Single human pose estimation model based on https://arxiv.org/abs/1906.04104.
Metric | Value |
---|---|
AP(coco orig) | 69.04% |
GFlops | 60.125 |
MParams | 33.165 |
Source framework | PyTorch* |
Name: "data" , shape: [1x3x384x288] - An input image in the format [BxCxHxW], where:
- B - batch size
- C - number of channels
- H - image height
- W - image width
Expected color order - RGB. Mean values - [123.675,116.28,103.53]. Scale values - [58.395,57.12,57.375]

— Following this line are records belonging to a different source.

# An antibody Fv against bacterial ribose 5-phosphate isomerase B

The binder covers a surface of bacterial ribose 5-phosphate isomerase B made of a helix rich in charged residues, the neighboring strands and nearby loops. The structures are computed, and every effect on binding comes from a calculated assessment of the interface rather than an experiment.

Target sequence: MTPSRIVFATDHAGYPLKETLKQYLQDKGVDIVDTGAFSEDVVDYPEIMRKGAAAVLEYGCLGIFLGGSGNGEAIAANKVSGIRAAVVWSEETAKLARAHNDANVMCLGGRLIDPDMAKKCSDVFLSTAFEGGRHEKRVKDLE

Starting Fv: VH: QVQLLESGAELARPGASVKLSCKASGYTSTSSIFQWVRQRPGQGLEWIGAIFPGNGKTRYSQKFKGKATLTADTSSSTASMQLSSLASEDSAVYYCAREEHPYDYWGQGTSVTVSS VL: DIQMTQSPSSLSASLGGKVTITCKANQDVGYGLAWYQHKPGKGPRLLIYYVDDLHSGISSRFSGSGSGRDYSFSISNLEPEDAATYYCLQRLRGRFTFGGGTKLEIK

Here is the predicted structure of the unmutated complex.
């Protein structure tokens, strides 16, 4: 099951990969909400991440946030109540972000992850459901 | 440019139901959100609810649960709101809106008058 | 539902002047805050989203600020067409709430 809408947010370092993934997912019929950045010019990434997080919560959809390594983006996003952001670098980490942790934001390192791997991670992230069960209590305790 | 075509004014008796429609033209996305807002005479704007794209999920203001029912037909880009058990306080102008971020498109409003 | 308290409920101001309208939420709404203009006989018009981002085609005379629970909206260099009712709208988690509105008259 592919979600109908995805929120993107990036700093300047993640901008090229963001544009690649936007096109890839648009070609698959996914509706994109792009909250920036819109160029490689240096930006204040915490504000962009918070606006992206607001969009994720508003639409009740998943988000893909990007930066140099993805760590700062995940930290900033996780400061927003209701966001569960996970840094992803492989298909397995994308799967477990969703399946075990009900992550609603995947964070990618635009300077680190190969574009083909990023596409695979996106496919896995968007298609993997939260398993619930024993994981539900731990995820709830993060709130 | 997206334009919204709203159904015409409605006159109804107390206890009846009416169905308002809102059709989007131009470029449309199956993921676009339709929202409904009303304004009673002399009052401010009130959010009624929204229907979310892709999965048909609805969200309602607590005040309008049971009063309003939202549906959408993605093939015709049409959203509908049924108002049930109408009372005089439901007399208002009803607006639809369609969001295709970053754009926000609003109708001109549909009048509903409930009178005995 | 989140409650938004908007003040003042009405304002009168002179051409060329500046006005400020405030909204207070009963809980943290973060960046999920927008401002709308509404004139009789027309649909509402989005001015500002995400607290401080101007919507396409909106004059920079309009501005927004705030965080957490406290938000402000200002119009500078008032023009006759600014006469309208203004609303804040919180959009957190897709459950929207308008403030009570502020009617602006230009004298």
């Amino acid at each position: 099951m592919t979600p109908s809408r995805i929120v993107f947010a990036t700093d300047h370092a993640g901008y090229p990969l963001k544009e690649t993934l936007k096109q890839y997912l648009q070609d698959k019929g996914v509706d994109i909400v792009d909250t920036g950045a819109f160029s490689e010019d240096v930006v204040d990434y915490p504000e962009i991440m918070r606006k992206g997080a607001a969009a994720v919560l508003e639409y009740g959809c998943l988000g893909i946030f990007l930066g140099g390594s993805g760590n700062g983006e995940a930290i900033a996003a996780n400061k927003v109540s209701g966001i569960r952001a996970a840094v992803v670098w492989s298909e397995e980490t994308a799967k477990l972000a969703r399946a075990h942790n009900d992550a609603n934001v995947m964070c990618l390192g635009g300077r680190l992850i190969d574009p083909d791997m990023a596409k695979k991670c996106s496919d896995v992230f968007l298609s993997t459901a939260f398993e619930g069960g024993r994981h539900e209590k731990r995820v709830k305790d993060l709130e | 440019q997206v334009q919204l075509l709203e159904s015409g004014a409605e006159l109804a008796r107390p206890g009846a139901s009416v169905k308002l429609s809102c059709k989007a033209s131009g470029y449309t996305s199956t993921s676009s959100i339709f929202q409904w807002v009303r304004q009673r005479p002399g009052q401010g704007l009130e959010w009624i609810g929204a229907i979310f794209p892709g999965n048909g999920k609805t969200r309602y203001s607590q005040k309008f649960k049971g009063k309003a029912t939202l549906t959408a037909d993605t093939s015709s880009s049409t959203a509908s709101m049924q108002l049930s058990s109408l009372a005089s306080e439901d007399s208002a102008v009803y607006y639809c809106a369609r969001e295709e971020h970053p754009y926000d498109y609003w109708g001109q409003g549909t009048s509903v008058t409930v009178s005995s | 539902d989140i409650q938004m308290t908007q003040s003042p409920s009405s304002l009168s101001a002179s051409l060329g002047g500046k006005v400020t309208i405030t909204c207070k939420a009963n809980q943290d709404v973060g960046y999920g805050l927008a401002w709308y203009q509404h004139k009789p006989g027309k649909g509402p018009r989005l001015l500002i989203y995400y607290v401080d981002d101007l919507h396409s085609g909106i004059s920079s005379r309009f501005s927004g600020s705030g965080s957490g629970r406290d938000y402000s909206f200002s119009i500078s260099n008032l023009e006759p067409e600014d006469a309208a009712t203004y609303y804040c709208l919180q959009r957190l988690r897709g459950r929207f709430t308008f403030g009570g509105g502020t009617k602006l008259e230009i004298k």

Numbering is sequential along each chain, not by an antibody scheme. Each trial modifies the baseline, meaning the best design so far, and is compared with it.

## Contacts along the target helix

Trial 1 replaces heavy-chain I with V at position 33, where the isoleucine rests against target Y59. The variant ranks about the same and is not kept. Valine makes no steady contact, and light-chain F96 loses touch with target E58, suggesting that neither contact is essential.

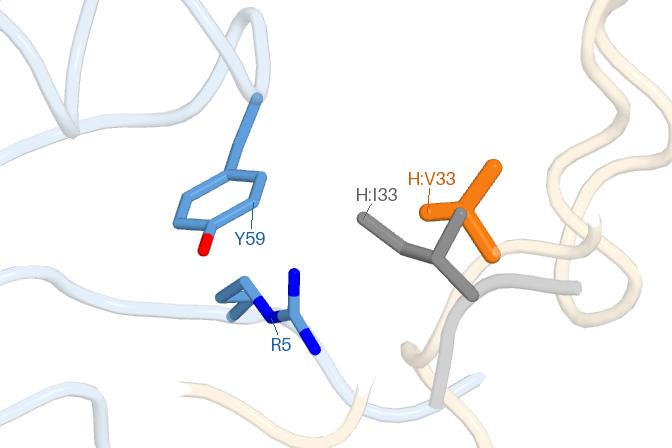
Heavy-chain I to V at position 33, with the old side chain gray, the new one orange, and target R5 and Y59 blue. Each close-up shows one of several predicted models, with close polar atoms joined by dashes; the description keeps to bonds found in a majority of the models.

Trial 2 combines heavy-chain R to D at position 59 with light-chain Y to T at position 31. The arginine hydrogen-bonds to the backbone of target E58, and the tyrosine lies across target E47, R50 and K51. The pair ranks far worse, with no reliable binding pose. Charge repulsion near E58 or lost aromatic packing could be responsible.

Name: "data" , shape: [1x3x384x288] - An input image in the format [BxCxHxW], where:
- B - batch size
- C - number of channels
- H - image height
- W - image width
Expected color order: BGR.
The net outputs list of tensor. Count of list elements is 6. Every tensor with shapes: [1x17x48x36] ( For every keypoint own heatmap). The six outputs are necessary in order to calculate the loss in during training. But in the future, for obtaining the results of prediction and postprocessing them, the last output is used. Each following tensor gives more accurate predictions ( in context metric AP).

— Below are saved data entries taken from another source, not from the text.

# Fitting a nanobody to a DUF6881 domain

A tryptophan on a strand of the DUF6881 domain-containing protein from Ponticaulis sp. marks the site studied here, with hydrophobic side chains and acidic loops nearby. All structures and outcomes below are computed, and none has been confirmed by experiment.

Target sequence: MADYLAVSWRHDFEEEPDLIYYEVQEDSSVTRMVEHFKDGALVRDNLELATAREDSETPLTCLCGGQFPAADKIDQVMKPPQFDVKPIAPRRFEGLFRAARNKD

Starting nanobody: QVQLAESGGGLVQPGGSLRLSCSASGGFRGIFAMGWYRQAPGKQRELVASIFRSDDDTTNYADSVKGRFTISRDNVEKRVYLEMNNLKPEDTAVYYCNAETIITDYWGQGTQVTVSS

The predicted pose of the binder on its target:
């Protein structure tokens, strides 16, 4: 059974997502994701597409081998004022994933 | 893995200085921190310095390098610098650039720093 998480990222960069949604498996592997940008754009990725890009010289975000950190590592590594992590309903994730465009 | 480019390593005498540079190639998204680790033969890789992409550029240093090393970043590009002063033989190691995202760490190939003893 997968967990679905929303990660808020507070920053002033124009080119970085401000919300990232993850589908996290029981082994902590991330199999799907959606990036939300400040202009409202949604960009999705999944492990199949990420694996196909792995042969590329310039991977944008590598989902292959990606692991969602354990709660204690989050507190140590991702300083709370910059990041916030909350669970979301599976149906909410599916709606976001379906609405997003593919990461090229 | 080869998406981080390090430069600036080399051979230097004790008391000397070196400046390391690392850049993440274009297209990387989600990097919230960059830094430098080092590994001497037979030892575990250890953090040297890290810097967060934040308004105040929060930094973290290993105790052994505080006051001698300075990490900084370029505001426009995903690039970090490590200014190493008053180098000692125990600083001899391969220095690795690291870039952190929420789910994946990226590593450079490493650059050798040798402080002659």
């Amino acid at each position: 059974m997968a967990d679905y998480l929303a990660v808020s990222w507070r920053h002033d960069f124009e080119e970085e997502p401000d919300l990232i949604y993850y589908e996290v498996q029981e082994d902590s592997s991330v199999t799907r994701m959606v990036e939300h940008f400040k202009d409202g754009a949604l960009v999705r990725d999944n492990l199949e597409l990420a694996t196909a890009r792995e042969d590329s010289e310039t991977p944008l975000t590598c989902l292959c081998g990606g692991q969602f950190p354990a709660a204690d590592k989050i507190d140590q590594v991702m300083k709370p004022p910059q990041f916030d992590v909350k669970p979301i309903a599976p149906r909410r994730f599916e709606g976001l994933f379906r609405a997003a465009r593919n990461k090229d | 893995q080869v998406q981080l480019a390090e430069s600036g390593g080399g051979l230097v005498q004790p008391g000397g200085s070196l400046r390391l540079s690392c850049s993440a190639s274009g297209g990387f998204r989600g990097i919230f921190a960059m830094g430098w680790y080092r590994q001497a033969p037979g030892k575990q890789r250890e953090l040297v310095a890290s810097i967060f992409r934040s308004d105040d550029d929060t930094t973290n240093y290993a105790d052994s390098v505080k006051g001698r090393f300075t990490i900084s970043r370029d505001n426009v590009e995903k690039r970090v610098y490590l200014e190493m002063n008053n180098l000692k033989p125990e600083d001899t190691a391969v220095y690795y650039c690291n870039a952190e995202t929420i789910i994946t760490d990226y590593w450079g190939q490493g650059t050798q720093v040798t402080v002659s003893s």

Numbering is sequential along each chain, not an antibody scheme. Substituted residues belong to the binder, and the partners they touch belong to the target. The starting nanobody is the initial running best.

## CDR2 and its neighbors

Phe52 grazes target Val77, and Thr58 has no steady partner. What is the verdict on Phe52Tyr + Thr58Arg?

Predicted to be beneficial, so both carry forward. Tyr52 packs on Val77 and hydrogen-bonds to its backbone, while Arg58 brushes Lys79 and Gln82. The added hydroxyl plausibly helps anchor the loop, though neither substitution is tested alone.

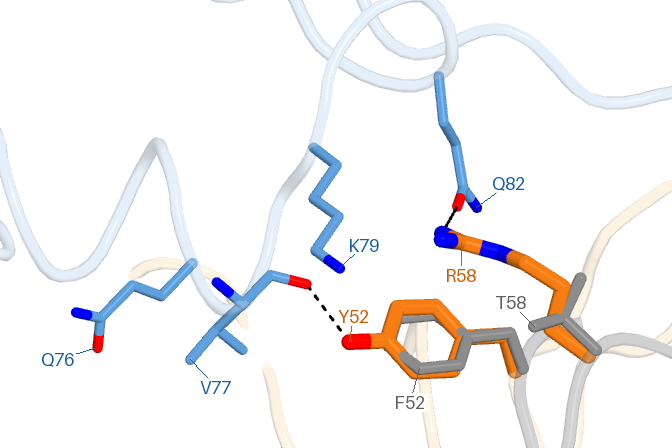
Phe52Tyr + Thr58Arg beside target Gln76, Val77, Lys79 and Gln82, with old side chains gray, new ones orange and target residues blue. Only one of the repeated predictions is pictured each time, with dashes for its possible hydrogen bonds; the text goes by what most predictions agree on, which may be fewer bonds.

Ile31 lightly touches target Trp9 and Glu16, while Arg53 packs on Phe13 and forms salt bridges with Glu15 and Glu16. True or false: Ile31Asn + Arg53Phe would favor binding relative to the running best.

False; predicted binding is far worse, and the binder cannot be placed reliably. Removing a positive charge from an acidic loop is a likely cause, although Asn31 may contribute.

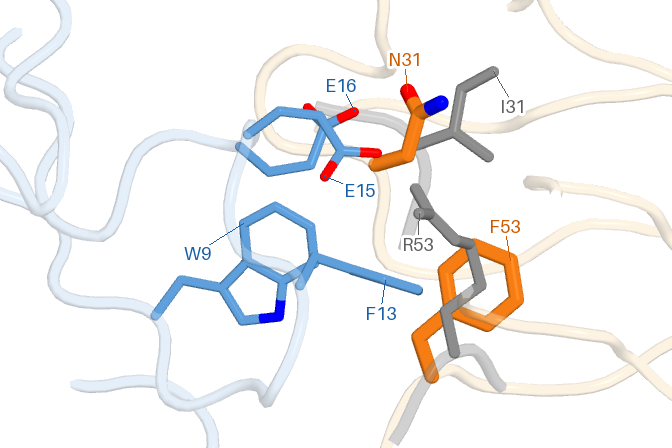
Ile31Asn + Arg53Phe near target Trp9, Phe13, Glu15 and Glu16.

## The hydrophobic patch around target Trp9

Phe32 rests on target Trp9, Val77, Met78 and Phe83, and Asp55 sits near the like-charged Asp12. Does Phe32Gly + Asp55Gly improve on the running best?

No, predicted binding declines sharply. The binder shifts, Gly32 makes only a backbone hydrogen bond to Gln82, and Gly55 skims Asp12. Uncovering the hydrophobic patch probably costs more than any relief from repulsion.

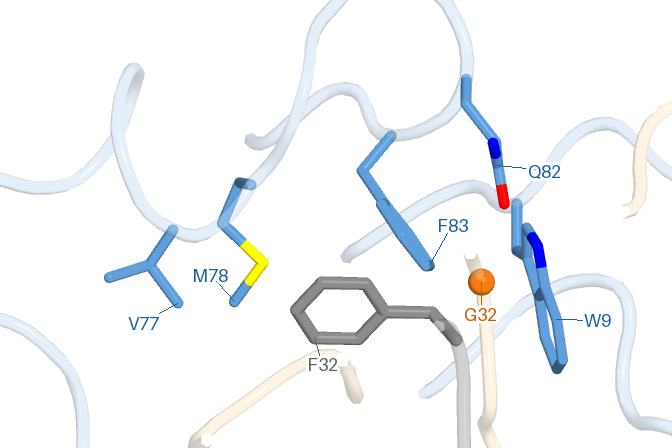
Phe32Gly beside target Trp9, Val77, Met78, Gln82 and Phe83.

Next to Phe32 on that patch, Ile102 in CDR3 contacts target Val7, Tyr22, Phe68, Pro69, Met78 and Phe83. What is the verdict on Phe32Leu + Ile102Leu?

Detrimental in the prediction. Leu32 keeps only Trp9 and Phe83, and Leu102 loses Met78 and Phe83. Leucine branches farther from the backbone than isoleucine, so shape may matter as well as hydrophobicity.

The net outputs tensor with shapes: [1x17x48x36]. ( For every keypoint own heatmap)
You can download models and if necessary convert them into Inference Engine format using the Model Downloader and other automation tools as shown in the examples below.
An example of using the Model Downloader:
python3 <omz_dir>/tools/downloader/downloader.py --name <model_name>
An example of using the Model Converter:
python3 <omz_dir>/tools/downloader/converter.py --name <model_name>
The original model is distributed under the Apache License, Version 2.0. A copy of the license is provided in APACHE-2.0.txt.
[*] Other names and brands may be claimed as the property of others.